* WHAT TO PRODUCE *
Read the records and gather each line that includes "nanobody".
^^^^
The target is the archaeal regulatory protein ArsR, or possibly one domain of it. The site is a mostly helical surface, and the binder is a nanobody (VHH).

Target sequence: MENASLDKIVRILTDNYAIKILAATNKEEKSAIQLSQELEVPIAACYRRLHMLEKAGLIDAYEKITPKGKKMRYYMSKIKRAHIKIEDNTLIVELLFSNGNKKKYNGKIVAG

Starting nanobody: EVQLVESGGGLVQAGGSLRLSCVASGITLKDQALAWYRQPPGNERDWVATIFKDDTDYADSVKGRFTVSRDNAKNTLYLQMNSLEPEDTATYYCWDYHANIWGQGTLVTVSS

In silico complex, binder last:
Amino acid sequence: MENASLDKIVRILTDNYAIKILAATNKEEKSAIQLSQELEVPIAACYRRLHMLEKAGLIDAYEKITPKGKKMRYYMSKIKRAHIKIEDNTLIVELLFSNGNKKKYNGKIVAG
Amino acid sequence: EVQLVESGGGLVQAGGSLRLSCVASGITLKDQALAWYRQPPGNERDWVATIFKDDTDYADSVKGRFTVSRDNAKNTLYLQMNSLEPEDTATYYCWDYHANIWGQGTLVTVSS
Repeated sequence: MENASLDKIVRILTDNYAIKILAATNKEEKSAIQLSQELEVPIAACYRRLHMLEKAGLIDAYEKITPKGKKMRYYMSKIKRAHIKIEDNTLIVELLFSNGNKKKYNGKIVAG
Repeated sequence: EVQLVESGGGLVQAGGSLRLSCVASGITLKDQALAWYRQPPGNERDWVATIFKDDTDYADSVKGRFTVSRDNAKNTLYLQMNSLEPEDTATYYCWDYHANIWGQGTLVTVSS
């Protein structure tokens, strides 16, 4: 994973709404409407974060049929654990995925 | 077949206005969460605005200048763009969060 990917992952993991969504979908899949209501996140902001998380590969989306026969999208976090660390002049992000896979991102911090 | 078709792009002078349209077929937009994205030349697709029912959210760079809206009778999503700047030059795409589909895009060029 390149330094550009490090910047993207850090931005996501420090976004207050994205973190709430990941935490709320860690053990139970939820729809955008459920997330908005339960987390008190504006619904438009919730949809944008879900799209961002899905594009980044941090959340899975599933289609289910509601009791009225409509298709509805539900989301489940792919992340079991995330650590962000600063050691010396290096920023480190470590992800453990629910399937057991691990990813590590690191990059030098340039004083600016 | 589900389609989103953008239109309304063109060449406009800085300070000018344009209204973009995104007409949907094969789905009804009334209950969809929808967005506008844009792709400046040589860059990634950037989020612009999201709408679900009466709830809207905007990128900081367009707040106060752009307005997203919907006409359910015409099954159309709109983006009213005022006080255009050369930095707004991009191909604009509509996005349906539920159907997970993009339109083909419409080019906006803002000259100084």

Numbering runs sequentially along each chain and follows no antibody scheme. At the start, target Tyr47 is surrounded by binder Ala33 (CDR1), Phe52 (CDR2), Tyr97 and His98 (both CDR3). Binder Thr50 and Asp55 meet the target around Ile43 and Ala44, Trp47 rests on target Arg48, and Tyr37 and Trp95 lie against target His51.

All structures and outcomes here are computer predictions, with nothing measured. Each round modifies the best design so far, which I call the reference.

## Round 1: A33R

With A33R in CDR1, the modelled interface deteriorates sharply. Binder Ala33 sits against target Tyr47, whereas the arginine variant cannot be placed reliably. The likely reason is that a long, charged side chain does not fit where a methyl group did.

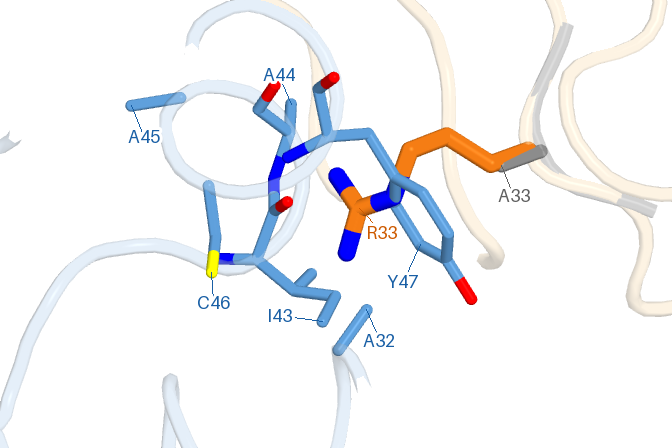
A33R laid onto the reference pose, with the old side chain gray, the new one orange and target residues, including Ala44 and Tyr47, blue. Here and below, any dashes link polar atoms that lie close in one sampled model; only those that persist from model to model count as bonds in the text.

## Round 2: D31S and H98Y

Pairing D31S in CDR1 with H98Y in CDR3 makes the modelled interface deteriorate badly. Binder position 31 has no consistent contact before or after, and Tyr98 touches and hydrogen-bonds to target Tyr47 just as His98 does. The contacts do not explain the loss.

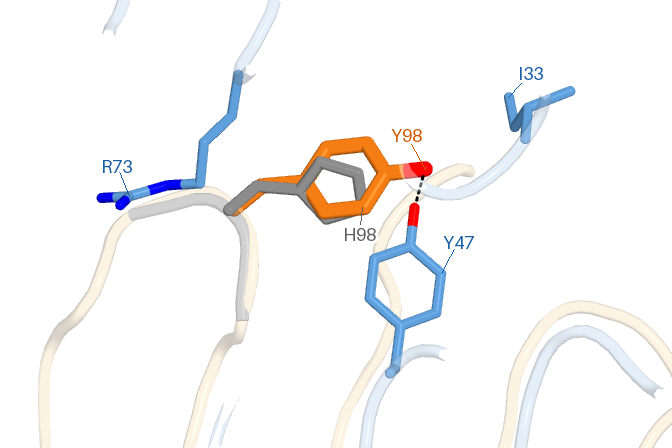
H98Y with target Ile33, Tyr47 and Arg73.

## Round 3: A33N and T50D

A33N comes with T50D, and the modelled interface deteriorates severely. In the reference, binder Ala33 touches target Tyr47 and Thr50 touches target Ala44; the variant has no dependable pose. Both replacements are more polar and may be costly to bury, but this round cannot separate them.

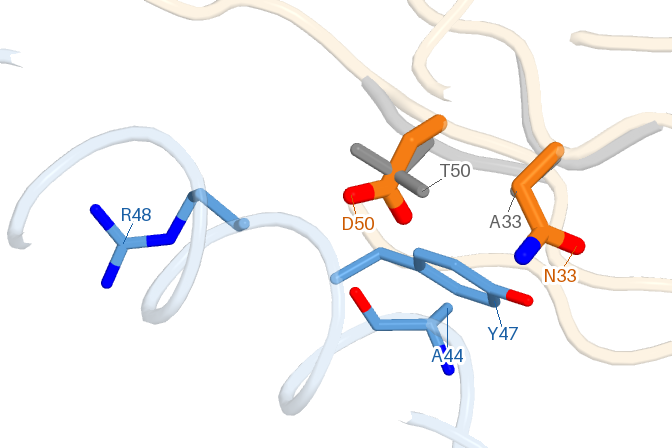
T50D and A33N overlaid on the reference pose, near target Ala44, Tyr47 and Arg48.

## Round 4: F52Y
^^^^
* WRITTEN SOLUTION *
The target is the archaeal regulatory protein ArsR, or possibly one domain of it. The site is a mostly helical surface, and the binder is a nanobody (VHH).
Starting nanobody: EVQLVESGGGLVQAGGSLRLSCVASGITLKDQALAWYRQPPGNERDWVATIFKDDTDYADSVKGRFTVSRDNAKNTLYLQMNSLEPEDTATYYCWDYHANIWGQGTLVTVSS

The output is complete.